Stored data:

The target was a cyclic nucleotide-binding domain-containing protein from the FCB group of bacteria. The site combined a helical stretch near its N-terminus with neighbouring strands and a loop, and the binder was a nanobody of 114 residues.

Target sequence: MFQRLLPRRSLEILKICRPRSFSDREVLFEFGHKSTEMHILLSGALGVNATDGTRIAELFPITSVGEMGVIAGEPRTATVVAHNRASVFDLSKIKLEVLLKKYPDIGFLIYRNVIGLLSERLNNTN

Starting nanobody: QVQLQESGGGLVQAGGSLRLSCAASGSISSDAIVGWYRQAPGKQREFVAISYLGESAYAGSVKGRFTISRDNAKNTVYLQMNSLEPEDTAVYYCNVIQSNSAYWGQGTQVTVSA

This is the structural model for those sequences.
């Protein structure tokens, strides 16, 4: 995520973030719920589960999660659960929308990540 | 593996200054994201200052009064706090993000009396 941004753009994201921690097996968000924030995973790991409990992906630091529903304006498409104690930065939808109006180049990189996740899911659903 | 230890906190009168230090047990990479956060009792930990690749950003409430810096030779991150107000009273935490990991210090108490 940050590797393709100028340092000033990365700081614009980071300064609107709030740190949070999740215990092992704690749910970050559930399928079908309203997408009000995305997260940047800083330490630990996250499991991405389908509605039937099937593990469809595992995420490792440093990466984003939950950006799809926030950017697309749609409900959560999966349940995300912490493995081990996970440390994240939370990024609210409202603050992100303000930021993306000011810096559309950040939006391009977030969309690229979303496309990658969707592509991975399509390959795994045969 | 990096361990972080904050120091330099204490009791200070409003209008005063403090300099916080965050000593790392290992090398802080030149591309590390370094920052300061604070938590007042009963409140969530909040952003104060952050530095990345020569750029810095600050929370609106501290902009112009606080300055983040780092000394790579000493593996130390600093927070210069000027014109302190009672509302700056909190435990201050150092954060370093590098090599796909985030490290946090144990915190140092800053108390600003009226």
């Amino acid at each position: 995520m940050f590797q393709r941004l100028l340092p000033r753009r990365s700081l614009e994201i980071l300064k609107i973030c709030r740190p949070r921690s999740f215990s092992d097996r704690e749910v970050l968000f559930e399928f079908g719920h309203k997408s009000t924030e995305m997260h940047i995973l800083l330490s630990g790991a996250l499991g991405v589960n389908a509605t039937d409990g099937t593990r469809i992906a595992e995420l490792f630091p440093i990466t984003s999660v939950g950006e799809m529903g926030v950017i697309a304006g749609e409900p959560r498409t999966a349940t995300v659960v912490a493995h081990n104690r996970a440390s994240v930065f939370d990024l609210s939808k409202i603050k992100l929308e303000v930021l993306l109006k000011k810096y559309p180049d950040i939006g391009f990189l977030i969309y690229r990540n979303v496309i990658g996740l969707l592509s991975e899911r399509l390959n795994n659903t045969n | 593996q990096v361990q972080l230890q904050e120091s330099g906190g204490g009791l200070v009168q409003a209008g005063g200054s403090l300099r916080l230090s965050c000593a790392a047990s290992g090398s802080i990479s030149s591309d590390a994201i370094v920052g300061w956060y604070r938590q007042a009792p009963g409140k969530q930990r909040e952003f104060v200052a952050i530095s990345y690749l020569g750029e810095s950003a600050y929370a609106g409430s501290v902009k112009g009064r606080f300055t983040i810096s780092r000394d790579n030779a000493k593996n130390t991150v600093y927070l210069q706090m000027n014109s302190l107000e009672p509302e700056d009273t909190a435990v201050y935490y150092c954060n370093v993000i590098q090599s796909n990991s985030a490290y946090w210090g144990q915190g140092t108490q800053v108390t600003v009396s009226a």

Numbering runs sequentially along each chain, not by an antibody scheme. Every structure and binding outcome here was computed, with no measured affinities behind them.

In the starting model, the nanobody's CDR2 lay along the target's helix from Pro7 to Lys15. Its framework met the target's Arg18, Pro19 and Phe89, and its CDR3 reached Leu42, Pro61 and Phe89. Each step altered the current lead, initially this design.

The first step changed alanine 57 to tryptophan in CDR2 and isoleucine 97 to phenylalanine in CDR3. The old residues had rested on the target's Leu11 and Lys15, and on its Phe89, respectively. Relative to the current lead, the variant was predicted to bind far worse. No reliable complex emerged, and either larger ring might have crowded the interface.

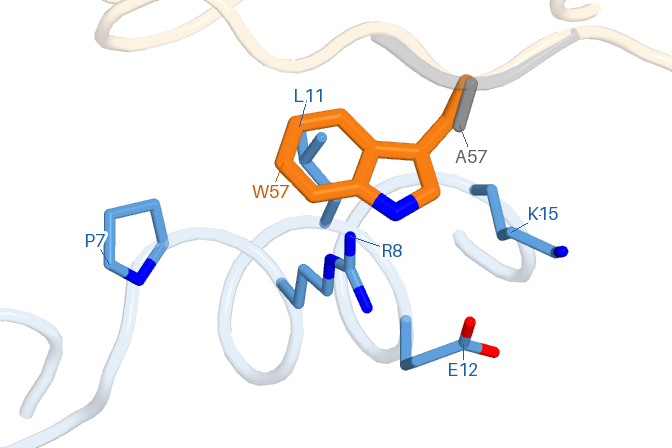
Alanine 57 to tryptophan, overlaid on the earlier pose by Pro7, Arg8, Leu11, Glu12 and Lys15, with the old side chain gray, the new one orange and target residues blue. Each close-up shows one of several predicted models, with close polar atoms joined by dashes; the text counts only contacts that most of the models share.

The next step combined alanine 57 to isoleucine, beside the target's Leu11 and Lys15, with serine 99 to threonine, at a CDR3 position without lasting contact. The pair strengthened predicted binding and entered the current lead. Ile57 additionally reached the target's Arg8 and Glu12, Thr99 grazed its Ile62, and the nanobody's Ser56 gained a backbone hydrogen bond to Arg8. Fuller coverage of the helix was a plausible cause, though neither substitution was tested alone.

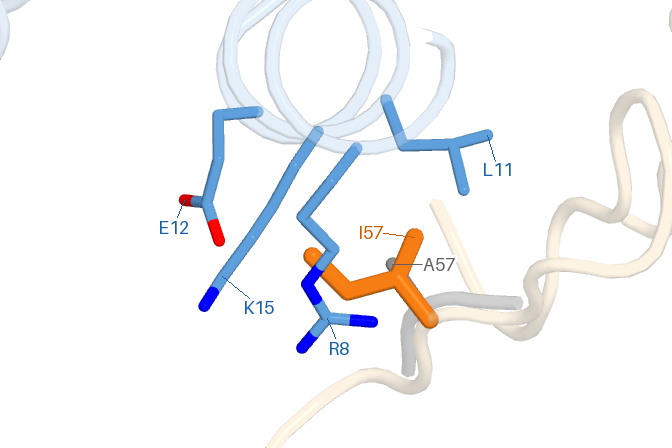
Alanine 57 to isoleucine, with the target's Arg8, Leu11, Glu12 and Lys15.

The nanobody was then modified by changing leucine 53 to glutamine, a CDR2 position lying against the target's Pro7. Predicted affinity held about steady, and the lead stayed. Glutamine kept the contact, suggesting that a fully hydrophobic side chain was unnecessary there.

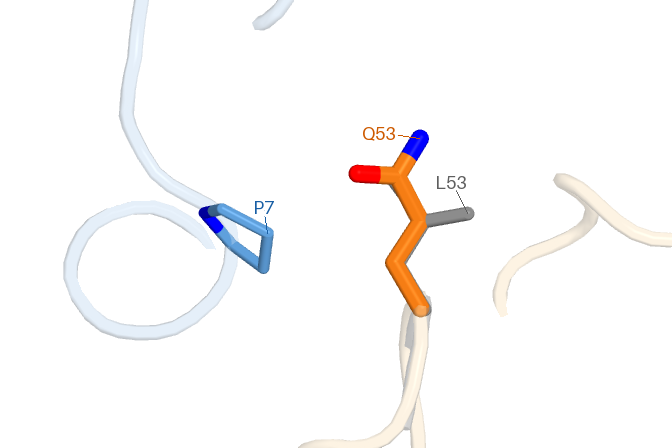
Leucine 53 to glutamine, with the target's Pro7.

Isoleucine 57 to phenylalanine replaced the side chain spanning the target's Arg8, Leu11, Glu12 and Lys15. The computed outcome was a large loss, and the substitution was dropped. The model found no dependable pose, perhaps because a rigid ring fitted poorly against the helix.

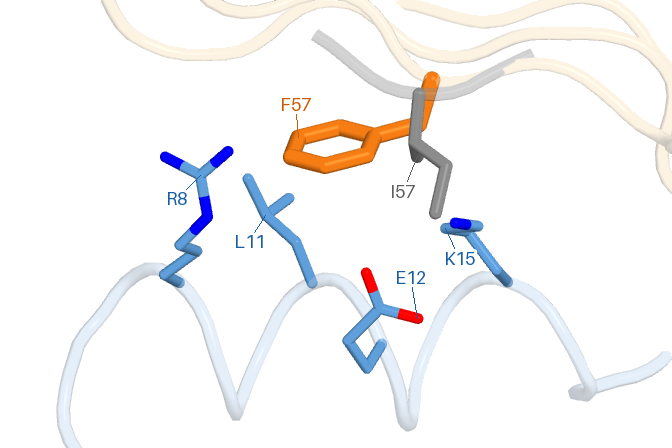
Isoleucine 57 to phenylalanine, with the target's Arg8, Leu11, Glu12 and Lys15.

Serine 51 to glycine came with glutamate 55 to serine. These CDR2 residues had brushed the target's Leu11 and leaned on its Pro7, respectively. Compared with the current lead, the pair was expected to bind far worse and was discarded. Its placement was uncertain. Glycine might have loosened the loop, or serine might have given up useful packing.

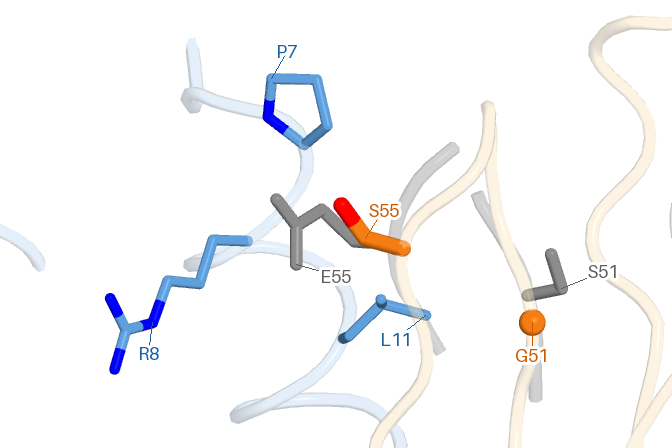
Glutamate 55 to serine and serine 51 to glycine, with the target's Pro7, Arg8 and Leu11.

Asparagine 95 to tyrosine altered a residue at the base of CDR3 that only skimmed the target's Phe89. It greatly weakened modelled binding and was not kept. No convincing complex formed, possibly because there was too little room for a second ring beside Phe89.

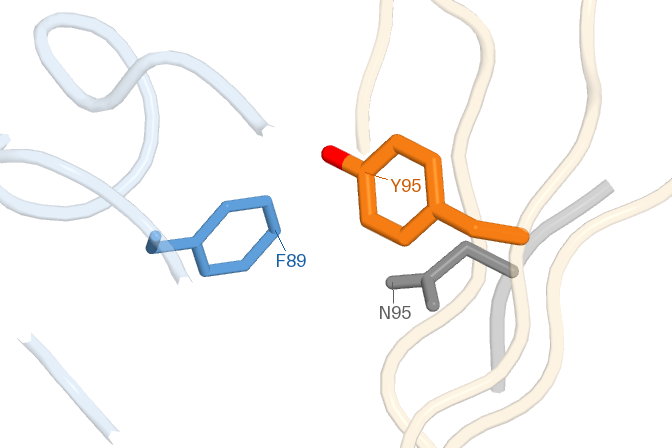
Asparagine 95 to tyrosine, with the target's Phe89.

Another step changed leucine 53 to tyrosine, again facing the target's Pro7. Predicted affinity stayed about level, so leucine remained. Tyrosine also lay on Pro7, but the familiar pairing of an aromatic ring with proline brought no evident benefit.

> _Problem statement_: The reply should hold the entries above from the line with "In the starting" to the line with "The next step", duplicated exactly, pictures excluded.

> _Finished exercise_:
In the starting model, the nanobody's CDR2 lay along the target's helix from Pro7 to Lys15. Its framework met the target's Arg18, Pro19 and Phe89, and its CDR3 reached Leu42, Pro61 and Phe89. Each step altered the current lead, initially this design.

The first step changed alanine 57 to tryptophan in CDR2 and isoleucine 97 to phenylalanine in CDR3. The old residues had rested on the target's Leu11 and Lys15, and on its Phe89, respectively. Relative to the current lead, the variant was predicted to bind far worse. No reliable complex emerged, and either larger ring might have crowded the interface.

Alanine 57 to tryptophan, overlaid on the earlier pose by Pro7, Arg8, Leu11, Glu12 and Lys15, with the old side chain gray, the new one orange and target residues blue. Each close-up shows one of several predicted models, with close polar atoms joined by dashes; the text counts only contacts that most of the models share.

The next step combined alanine 57 to isoleucine, beside the target's Leu11 and Lys15, with serine 99 to threonine, at a CDR3 position without lasting contact. The pair strengthened predicted binding and entered the current lead. Ile57 additionally reached the target's Arg8 and Glu12, Thr99 grazed its Ile62, and the nanobody's Ser56 gained a backbone hydrogen bond to Arg8. Fuller coverage of the helix was a plausible cause, though neither substitution was tested alone.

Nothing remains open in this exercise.